4. Prazo de Vencimento dos Títulos
O tempo que falta para o vencimento influencia tanto a volatilidade quanto a rentabilidade dos títulos. Geralmente, títulos com vencimentos mais longos pagam taxas maiores para compensar o risco e a inércia econômica. No entanto, títulos de prazo mais longo são mais sensíveis às variações da taxa de juros, podendo registrar oscilações significativas no preço durante a vida do título.
5. Tributação e Custos
Embora o Tesouro Direto ofereça baixo custo de corretagem e uma tributação relativamente simples, os impostos ainda impactam a rentabilidade líquida do investimento.
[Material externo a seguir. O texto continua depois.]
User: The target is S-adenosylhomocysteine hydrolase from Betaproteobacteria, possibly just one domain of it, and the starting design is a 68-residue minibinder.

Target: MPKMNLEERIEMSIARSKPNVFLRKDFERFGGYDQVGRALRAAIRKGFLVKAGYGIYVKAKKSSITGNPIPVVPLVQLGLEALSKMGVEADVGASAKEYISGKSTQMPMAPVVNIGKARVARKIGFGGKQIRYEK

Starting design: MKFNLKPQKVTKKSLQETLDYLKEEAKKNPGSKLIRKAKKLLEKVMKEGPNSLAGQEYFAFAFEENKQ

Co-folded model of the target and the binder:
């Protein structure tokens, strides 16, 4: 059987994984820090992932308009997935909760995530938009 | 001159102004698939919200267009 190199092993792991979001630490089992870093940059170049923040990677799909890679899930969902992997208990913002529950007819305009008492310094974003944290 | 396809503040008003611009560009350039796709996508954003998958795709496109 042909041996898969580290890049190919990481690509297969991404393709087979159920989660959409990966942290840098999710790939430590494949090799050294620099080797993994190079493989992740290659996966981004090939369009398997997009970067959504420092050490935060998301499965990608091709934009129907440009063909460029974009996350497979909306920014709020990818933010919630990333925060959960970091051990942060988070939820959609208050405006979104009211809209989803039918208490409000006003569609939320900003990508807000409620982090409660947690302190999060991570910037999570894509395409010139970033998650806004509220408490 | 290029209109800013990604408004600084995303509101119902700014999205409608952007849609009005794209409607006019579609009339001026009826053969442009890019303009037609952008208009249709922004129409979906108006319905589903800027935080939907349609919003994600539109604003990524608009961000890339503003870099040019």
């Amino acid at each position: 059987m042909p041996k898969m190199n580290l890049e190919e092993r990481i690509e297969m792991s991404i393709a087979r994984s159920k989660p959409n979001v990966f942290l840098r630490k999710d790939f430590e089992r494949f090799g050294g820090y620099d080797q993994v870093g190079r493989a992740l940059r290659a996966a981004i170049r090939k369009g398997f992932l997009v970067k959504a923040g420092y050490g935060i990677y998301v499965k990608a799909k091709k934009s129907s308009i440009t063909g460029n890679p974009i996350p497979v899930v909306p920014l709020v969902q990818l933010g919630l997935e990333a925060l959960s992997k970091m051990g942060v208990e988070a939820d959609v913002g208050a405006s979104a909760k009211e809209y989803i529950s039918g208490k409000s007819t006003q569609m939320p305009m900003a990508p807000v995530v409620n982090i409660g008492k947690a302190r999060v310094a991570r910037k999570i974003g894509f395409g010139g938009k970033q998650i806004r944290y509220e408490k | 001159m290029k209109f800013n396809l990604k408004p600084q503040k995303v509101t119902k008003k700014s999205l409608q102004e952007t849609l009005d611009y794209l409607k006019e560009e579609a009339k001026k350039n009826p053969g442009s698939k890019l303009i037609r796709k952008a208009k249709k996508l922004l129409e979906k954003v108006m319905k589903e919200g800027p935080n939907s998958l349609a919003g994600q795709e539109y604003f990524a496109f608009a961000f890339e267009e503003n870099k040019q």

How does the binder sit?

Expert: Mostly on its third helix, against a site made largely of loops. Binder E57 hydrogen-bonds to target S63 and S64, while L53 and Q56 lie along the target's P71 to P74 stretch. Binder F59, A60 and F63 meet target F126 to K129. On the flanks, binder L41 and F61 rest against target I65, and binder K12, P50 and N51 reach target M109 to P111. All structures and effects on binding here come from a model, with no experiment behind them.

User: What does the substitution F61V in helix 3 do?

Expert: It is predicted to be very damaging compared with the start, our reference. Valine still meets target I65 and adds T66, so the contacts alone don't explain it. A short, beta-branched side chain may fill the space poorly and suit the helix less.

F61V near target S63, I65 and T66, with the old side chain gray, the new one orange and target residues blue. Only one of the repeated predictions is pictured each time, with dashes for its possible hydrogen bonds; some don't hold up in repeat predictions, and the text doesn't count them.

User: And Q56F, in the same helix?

O imposto de renda sobre os ganhos varia conforme o prazo do título, seguindo a tabela regressiva:
- Até 180 dias: 22,5%
- De 181 até 360 dias: 20%
- De 361 até 720 dias: 17,5%
- Acima de 720 dias: 15%
Além disso, existe a taxa de custódia de 0,25% ao ano cobrada pela B3, que deve ser considerada no cálculo final da rentabilidade.
Resumo dos principais fatores
- Taxa Selic: influencia títulos pós-fixados
- Inflação: impacta títulos indexados ao IPCA
- Cenário econômico: eleva a volatilidade e modifica preços
- Prazo: maior risco e rentabilidade para vencimentos longos
- Tributação e custos: afetam a rentabilidade líquida final
Perguntas Frequentes
O que é o Tesouro Direto?
É um programa do governo federal brasileiro que permite a compra de títulos públicos por pessoas físicas, servindo para financiamento da dívida pública.
Quais são os principais tipos de títulos do Tesouro Direto?
Tesouro Selic, Tesouro Prefixado e Tesouro IPCA+ são os principais, cada um com características e rentabilidades específicas.
Como é calculada a rentabilidade dos títulos?
A rentabilidade varia conforme o tipo do título e as condições econômicas, podendo ser prefixada, atrelada à Selic ou à inflação (IPCA).
Qual a rentabilidade atual do Tesouro Selic?
Atualmente, o Tesouro Selic rende próximo à taxa Selic, que está por volta de 13,75% ao ano (dados de junho de 2024).
Vale a pena investir no Tesouro Direto agora?
Sim, pois oferece segurança, liquidez e rentabilidades compatíveis com o perfil de baixo risco.
Dados Esquematizados Sobre a Rentabilidade Atual do Tesouro Direto
- Tesouro Selic (LFT): Rentabilidade aproximada de 13,75% ao ano atualmente.
- Tesouro Prefixado (LTN): Rentabilidade fixa em torno de 11,50% ao ano para vencimentos em 2026.
- Tesouro IPCA+ (NTN-B): Rentabilidade atrelada à inflação mais juros reais de cerca de 5,50% ao ano.
- Liquidez: Possibilidade de resgate diário, porém a rentabilidade pode variar dependendo da data de venda.
- Prazo: Títulos com prazos entre 2 e 15 anos, ideais para diversos objetivos financeiros.
- Risco: Considerado o investimento mais seguro do país, pois são garantidos pelo Tesouro Nacional.
- Tributação: Imposto de renda regressivo, começando em 22,5% e podendo chegar a 15% para aplicações acima de 2 anos.
- Investimento inicial: Pode começar com menos de R$ 100, facilitando o acesso do investidor iniciante.